Their jamming required a drummer, but not just any drummer; they needed Stephe Ferraro. Stephe had come to Philadelphia several years before to get his Master’s in Music at Temple, then opened up a drum shop and settled down. But before leaving upstate New York, he’d been the local drummer of choice when organ jazz great Groove Holmes would come to town, and his improvisational chops were good enough to allow him to play with Dizzy Gillespie. His sophistication as a player was the final piece of the Boris puzzle.



The sessions for “Boris Garcia’s Family Reunion” moved from a demo reel to a CD. The CD got people excited. Then a friend asked them to play at a pig roast. They played for their first audience as Boris Garcia, and looked at each other, and said, “Wow. We could be a band.” And the rest is history – main stage at the Philadelphia Folk Festival, opening slots with New Riders of the Purple Sage, Little Feat, Railroad Earth, Jackson Browne, Hot Tuna, and David Bromberg.



Their second release, Mother’s Finest, earned them even more applause for well-crafted songs and superior production. Once More Into the Bliss (out summer ’08), their third effort, produced by Railroad Earth’s Tim Carbone and featuring sit-ins by Buddy Cage (New Riders) and Donna Jean Godchaux-MacKay (Grateful Dead) will take them to the next level.
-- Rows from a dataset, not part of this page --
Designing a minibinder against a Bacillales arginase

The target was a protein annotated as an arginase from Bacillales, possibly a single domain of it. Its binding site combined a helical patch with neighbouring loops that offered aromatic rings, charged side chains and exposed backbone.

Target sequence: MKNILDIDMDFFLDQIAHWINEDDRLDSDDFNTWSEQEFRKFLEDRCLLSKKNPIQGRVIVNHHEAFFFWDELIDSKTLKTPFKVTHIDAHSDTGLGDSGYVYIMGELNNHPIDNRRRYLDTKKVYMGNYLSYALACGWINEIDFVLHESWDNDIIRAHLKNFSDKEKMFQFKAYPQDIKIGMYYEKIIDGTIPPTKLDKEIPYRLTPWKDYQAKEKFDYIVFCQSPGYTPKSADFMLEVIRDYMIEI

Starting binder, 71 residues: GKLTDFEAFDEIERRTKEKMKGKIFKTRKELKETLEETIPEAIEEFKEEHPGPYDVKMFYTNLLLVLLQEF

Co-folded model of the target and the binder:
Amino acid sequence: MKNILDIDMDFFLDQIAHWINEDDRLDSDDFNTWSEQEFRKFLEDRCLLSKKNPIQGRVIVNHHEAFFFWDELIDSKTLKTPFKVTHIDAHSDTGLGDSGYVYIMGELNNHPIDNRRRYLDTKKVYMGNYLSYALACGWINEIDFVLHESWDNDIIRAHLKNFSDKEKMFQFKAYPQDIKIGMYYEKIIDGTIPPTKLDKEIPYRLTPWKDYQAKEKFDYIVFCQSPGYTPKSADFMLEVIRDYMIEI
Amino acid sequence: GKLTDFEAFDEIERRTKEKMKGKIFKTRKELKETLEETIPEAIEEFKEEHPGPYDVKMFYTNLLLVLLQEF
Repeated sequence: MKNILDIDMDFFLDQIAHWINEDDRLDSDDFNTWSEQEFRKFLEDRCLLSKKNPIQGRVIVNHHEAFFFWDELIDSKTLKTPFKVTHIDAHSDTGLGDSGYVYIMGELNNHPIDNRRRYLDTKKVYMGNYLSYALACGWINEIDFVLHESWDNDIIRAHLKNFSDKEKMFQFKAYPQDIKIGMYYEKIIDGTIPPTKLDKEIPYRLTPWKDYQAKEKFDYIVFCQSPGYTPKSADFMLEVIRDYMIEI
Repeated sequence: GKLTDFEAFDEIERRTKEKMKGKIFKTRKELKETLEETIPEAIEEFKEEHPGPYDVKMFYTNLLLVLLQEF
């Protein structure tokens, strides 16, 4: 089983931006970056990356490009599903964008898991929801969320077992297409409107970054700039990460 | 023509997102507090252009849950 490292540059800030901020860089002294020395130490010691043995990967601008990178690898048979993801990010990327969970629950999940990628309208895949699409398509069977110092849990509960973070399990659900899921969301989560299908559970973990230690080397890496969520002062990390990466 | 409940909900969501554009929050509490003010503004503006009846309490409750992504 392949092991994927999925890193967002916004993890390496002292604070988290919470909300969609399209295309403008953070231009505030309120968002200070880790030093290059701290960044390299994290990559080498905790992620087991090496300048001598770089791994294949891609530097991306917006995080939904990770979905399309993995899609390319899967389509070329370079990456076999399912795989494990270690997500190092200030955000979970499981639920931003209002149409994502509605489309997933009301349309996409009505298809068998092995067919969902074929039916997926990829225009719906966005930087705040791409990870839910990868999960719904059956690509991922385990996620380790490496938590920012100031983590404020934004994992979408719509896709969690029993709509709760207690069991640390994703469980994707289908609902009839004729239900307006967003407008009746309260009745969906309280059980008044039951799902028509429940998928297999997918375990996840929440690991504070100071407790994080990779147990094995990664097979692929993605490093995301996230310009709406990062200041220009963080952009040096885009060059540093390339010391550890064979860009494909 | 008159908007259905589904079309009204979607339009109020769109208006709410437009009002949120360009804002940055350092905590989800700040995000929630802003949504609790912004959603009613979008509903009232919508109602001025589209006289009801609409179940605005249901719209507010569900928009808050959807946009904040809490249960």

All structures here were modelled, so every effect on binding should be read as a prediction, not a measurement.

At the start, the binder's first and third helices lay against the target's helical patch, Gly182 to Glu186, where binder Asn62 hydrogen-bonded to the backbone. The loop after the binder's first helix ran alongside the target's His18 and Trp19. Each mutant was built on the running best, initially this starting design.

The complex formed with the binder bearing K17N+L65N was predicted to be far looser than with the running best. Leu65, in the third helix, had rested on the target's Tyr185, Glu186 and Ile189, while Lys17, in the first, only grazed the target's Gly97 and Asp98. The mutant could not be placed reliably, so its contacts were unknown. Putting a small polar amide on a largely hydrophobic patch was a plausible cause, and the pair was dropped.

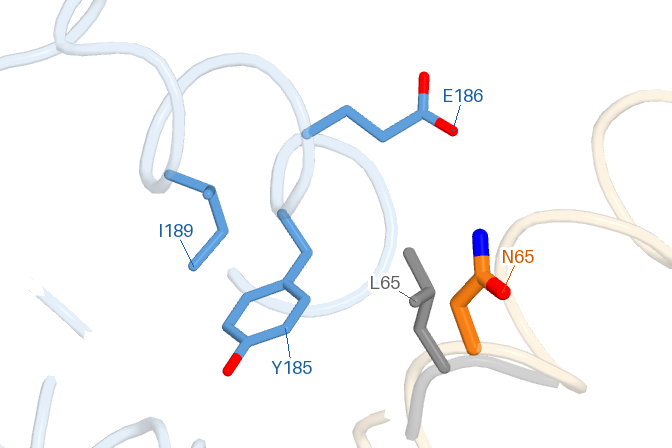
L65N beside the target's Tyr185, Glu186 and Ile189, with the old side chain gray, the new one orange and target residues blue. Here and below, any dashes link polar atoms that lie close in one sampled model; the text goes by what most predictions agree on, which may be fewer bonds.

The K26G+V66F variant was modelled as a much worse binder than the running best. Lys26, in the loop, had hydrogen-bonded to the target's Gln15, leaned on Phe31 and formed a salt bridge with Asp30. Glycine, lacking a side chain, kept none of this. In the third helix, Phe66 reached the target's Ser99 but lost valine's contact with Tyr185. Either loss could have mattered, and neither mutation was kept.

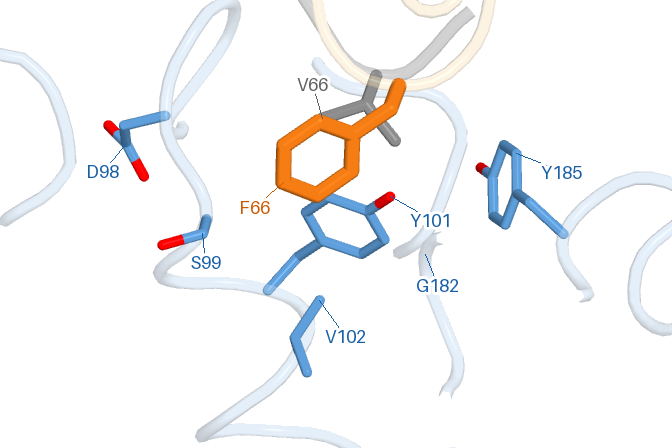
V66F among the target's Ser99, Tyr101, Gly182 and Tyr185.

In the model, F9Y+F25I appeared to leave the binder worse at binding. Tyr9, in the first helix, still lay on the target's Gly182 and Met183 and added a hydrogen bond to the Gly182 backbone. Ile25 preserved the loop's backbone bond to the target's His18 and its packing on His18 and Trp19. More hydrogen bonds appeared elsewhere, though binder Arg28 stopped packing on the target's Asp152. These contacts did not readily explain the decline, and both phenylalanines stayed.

The name? Let Gene tell the story. “We were in the studio with a bunch of different guitarists. One of them was Tony Rice style, and the other was Flamenco/Middle Eastern. East meets West, and it was definitely odd, and Jeff said, “This is weird. This is like Boris Garcia’s Family Reunion.” A little tribute to Jerry Garcia, a little to Bullwinkle, and a lot of serendipity – that’s Boris Garcia.